=== About this task ===
Please go line by line through the material and copy each one containing the word "third".

=== Data shown ===
==*==

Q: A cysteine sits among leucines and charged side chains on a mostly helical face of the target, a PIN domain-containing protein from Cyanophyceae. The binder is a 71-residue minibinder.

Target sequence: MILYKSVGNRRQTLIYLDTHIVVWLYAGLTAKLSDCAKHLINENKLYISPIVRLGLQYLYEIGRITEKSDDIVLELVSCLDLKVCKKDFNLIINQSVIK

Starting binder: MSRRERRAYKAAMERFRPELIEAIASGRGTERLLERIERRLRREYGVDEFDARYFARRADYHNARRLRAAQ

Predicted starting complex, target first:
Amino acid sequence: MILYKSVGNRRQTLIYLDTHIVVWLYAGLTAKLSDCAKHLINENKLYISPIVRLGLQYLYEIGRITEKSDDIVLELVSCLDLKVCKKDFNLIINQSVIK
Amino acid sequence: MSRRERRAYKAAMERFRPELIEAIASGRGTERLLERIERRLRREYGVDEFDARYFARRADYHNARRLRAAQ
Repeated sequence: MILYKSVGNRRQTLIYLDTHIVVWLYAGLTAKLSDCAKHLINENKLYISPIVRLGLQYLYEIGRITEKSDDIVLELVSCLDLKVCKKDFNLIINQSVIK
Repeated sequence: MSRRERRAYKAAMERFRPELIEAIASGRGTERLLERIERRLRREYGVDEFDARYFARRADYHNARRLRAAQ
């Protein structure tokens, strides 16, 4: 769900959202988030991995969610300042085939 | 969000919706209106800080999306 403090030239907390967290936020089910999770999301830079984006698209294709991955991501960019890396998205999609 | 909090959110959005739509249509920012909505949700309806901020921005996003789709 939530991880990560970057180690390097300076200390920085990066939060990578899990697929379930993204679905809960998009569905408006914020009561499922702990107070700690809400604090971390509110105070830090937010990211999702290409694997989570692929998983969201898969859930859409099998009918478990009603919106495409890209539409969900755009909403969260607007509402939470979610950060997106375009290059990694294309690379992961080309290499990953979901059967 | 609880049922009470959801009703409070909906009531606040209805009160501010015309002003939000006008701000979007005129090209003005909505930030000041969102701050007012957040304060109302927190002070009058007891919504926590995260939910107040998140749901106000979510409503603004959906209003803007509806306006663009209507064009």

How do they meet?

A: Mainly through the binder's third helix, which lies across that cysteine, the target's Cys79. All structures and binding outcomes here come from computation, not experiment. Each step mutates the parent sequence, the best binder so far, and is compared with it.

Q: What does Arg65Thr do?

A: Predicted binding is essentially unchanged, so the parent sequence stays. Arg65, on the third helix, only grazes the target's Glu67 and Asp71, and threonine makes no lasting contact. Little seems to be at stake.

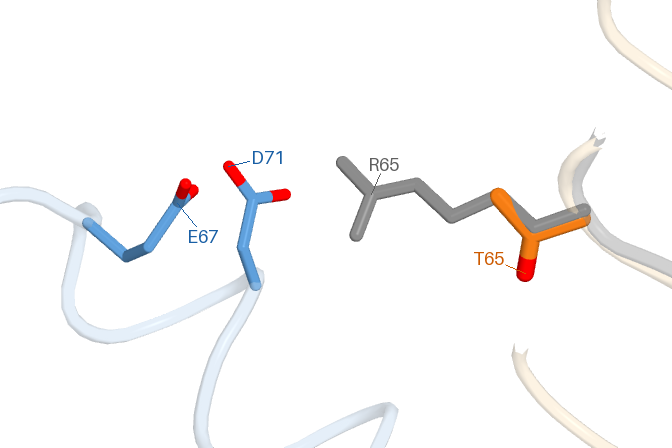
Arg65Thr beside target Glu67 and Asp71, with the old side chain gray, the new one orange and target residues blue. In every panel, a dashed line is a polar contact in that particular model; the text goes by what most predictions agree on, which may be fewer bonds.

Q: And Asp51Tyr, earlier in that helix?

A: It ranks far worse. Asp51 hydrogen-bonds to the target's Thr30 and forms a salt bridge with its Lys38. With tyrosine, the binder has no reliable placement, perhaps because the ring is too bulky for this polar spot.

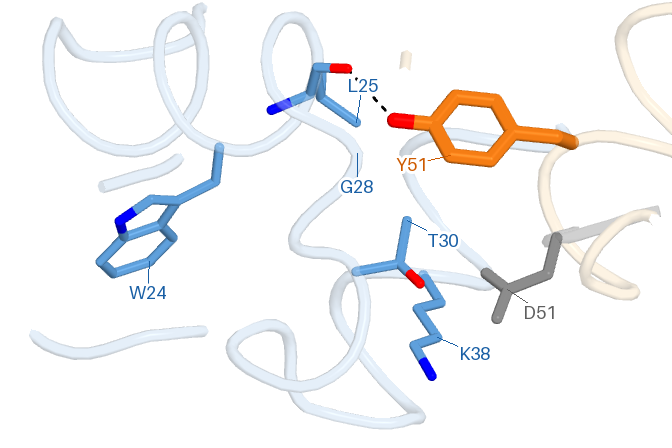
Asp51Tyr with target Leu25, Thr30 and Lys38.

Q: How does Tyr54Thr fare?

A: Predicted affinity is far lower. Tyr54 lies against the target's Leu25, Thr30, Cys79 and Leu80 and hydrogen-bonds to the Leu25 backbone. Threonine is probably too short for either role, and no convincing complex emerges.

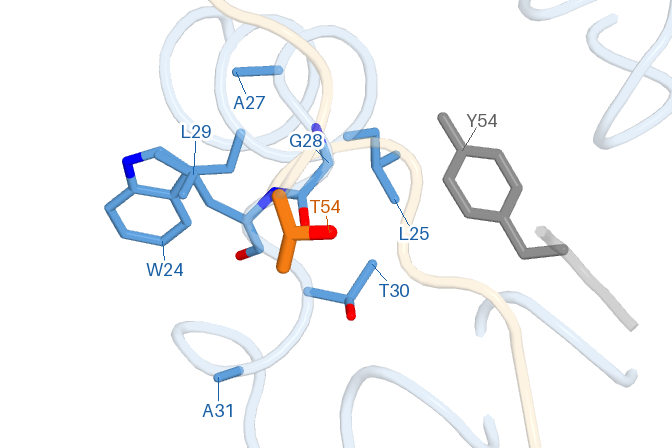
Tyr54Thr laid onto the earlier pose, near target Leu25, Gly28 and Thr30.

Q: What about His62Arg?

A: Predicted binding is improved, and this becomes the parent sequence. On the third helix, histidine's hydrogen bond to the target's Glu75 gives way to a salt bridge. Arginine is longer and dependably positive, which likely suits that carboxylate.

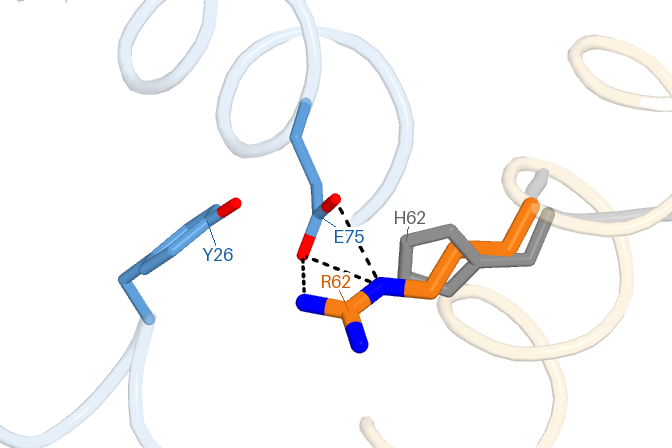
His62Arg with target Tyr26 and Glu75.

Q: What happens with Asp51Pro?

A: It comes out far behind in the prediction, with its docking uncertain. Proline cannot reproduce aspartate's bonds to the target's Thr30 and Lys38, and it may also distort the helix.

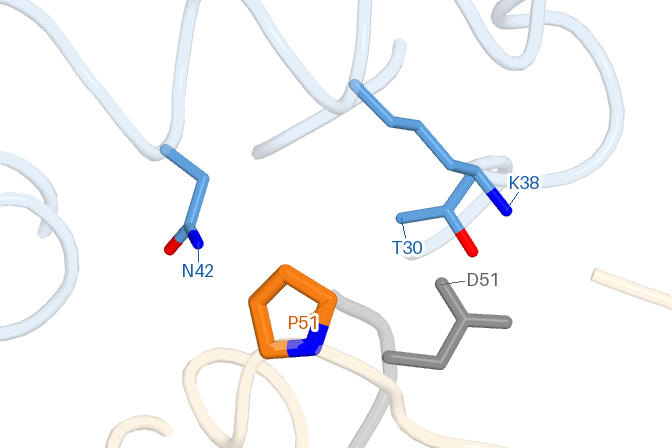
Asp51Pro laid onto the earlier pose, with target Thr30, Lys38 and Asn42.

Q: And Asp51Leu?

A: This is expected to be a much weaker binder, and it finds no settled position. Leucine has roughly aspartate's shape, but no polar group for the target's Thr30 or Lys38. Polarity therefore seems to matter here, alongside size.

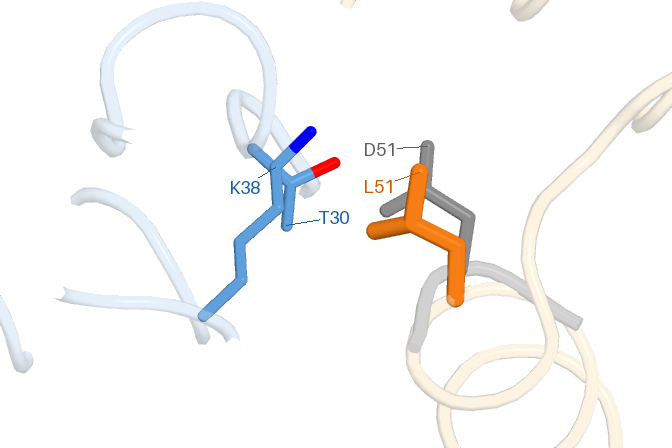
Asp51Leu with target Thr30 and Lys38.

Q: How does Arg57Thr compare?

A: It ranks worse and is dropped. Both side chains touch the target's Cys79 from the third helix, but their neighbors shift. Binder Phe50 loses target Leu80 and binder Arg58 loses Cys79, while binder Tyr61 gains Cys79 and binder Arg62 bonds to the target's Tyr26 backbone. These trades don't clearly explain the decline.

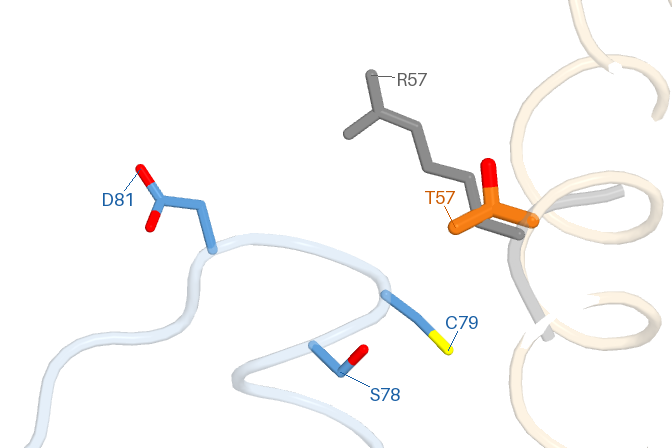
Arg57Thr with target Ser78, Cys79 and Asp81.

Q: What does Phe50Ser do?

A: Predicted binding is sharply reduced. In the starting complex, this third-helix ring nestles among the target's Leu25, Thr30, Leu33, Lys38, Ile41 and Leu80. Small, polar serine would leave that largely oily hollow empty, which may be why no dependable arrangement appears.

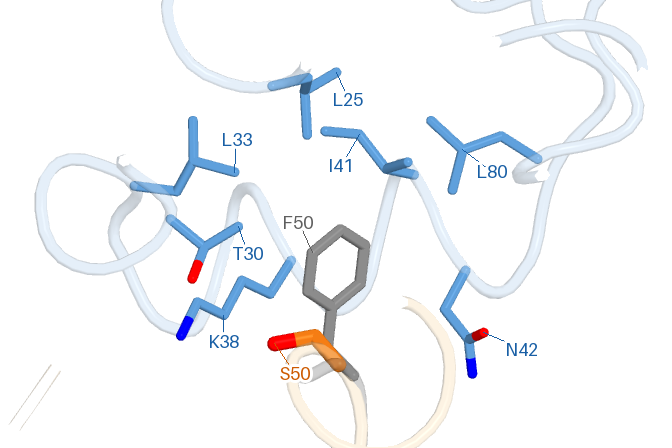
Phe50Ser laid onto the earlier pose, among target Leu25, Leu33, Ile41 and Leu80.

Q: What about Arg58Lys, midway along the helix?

==*==

=== Answer to this task ===
A: Mainly through the binder's third helix, which lies across that cysteine, the target's Cys79. All structures and binding outcomes here come from computation, not experiment. Each step mutates the parent sequence, the best binder so far, and is compared with it.
A: Predicted binding is essentially unchanged, so the parent sequence stays. Arg65, on the third helix, only grazes the target's Glu67 and Asp71, and threonine makes no lasting contact. Little seems to be at stake.
A: Predicted binding is improved, and this becomes the parent sequence. On the third helix, histidine's hydrogen bond to the target's Glu75 gives way to a salt bridge. Arginine is longer and dependably positive, which likely suits that carboxylate.
A: It ranks worse and is dropped. Both side chains touch the target's Cys79 from the third helix, but their neighbors shift. Binder Phe50 loses target Leu80 and binder Arg58 loses Cys79, while binder Tyr61 gains Cys79 and binder Arg62 bonds to the target's Tyr26 backbone. These trades don't clearly explain the decline.
A: Predicted binding is sharply reduced. In the starting complex, this third-helix ring nestles among the target's Leu25, Thr30, Leu33, Lys38, Ile41 and Leu80. Small, polar serine would leave that largely oily hollow empty, which may be why no dependable arrangement appears.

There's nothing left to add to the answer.